Data-Driven Approach for Estimating Energy Consumption of Electric Buses under On-Road Operation Conditions

Abstract

The transformation of diesel buses into battery-powered electric buses for public transportation has become a global trend. The ability to evaluate the energy consumption of electric buses is critical in bus scheduling for alleviating range anxiety. In this study, an energy consumption estimation model for electric buses was proposed based on actual bus operation data. The operating states of an electric bus were categorized into four types: depressed accelerator pedal, depressed brake pedal, vehicle sliding, and vehicle idle states. Based on the bus state, two models were constructed to estimate the energy consumption. A multivariate linear model based on vehicle speed, accelerator pedal position, and instantaneous power was constructed to estimate the energy consumption of buses in the depressed accelerator pedal state. Combining that model with a long short-term memory (LSTM) algorithm, machine learning algorithms were calibrated to estimate bus energy consumption in the other three states over the four seasons.
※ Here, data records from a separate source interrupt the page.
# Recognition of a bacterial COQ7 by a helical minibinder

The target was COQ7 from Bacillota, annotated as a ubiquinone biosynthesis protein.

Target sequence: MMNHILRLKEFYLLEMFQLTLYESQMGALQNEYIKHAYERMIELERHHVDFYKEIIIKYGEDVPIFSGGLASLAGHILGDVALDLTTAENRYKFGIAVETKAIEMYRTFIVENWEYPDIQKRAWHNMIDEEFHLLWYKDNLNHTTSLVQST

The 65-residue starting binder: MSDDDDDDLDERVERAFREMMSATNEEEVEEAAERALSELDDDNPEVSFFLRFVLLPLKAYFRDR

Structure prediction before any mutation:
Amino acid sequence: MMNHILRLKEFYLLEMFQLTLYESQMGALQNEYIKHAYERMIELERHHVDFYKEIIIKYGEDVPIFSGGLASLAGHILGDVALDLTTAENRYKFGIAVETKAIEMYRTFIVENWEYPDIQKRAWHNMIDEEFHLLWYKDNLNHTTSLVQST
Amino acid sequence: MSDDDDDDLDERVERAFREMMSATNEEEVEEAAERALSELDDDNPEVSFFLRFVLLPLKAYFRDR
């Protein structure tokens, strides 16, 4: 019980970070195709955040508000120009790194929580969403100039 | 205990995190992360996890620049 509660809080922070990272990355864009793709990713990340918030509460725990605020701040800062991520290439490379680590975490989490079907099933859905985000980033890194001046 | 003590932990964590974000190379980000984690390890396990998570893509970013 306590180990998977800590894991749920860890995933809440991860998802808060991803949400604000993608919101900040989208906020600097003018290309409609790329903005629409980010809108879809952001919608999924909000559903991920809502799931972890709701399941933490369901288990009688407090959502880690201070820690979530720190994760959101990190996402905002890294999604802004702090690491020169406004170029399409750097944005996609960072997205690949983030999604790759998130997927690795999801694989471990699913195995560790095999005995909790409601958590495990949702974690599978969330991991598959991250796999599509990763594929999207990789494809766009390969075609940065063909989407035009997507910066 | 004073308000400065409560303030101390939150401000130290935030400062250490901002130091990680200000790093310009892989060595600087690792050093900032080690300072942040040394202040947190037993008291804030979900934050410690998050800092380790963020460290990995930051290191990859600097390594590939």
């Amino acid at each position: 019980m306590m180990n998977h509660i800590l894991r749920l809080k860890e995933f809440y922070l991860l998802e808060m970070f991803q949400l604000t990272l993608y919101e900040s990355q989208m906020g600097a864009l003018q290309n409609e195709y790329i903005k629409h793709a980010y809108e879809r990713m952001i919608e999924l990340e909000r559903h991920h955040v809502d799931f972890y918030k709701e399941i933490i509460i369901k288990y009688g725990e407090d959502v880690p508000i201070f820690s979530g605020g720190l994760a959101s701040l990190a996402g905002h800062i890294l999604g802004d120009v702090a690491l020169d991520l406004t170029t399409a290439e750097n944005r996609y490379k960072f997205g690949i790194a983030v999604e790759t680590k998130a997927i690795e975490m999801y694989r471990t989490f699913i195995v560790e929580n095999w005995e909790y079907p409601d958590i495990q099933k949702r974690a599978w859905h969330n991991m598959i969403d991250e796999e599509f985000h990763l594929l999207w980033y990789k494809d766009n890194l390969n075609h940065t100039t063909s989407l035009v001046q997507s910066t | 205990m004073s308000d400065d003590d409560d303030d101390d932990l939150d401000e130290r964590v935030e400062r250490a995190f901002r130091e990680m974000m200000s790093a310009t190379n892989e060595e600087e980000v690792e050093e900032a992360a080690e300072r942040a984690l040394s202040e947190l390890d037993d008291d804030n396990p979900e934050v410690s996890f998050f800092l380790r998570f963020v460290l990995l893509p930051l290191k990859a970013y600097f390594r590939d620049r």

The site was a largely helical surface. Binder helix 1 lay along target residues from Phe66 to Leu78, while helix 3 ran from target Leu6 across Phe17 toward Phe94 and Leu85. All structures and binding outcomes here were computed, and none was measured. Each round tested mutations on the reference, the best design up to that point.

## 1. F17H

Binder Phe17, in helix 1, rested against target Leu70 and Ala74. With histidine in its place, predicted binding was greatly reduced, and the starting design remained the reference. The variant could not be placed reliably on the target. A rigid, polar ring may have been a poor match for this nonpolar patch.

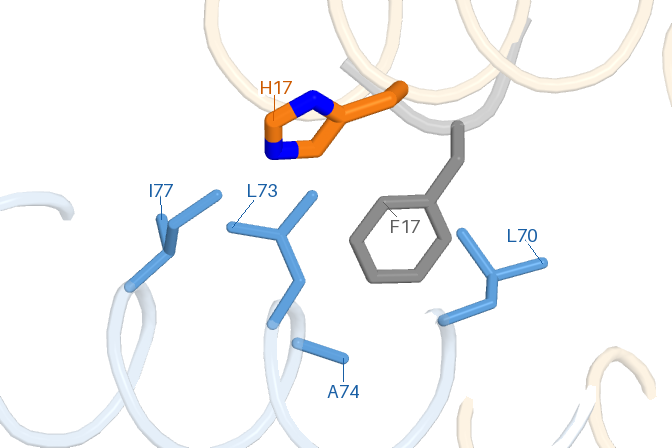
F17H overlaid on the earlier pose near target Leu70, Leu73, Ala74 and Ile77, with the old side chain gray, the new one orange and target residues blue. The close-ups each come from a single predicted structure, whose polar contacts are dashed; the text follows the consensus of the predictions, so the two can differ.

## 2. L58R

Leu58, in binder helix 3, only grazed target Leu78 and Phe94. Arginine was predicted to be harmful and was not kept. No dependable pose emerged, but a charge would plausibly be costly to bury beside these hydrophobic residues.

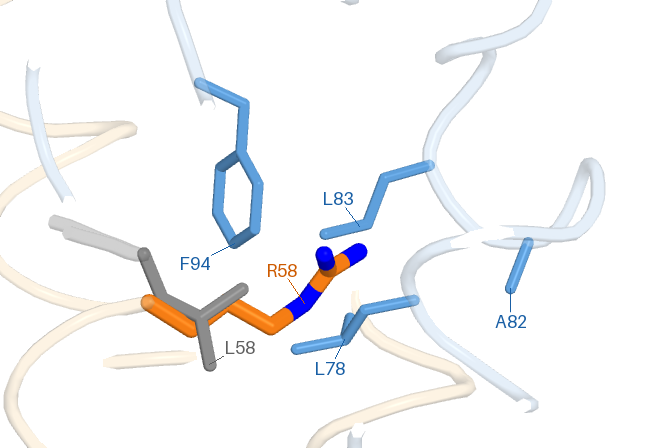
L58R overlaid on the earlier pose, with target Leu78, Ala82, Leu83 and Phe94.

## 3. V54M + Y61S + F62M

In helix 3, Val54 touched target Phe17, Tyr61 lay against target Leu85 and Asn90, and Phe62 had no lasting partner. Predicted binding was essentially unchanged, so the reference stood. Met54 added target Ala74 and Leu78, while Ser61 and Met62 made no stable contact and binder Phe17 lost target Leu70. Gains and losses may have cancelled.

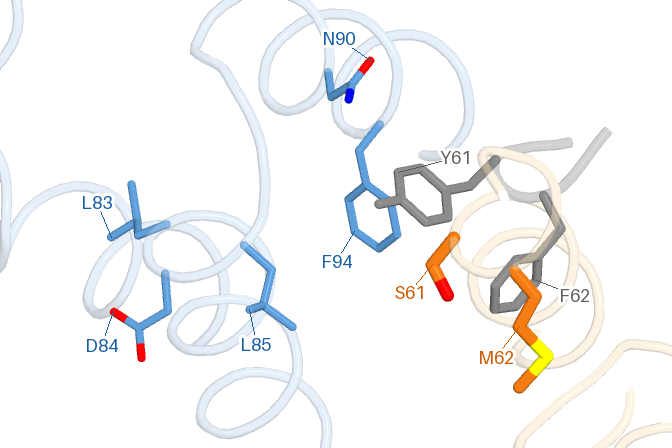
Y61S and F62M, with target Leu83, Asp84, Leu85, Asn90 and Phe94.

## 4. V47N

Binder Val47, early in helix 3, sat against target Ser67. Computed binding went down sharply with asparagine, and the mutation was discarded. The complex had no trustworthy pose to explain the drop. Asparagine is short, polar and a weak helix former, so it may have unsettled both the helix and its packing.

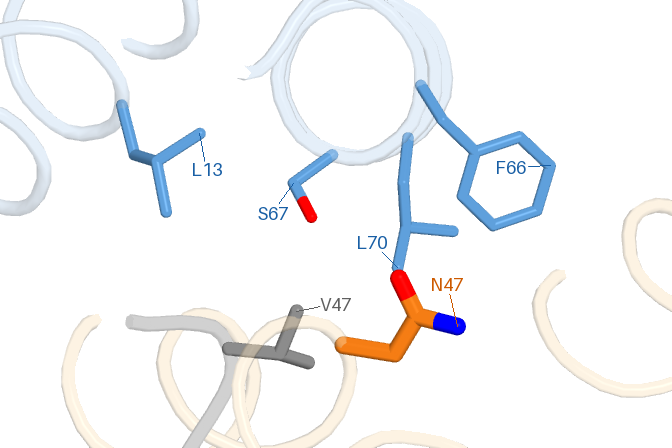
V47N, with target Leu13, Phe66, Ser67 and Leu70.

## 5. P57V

A comparative analysis was conducted for the different algorithms. The root-mean-square errors of the estimation results based on LSTM for vehicles in the depressed brake pedal, vehicle sliding, and vehicle idle states were 0.12%, 0.03%, and 27.27% lower than those of the artificial neural network, respectively. Accurate estimations of bus energy consumption during the four seasons allow bus operation companies to adjust the bus charging schedule to reduce the operating costs.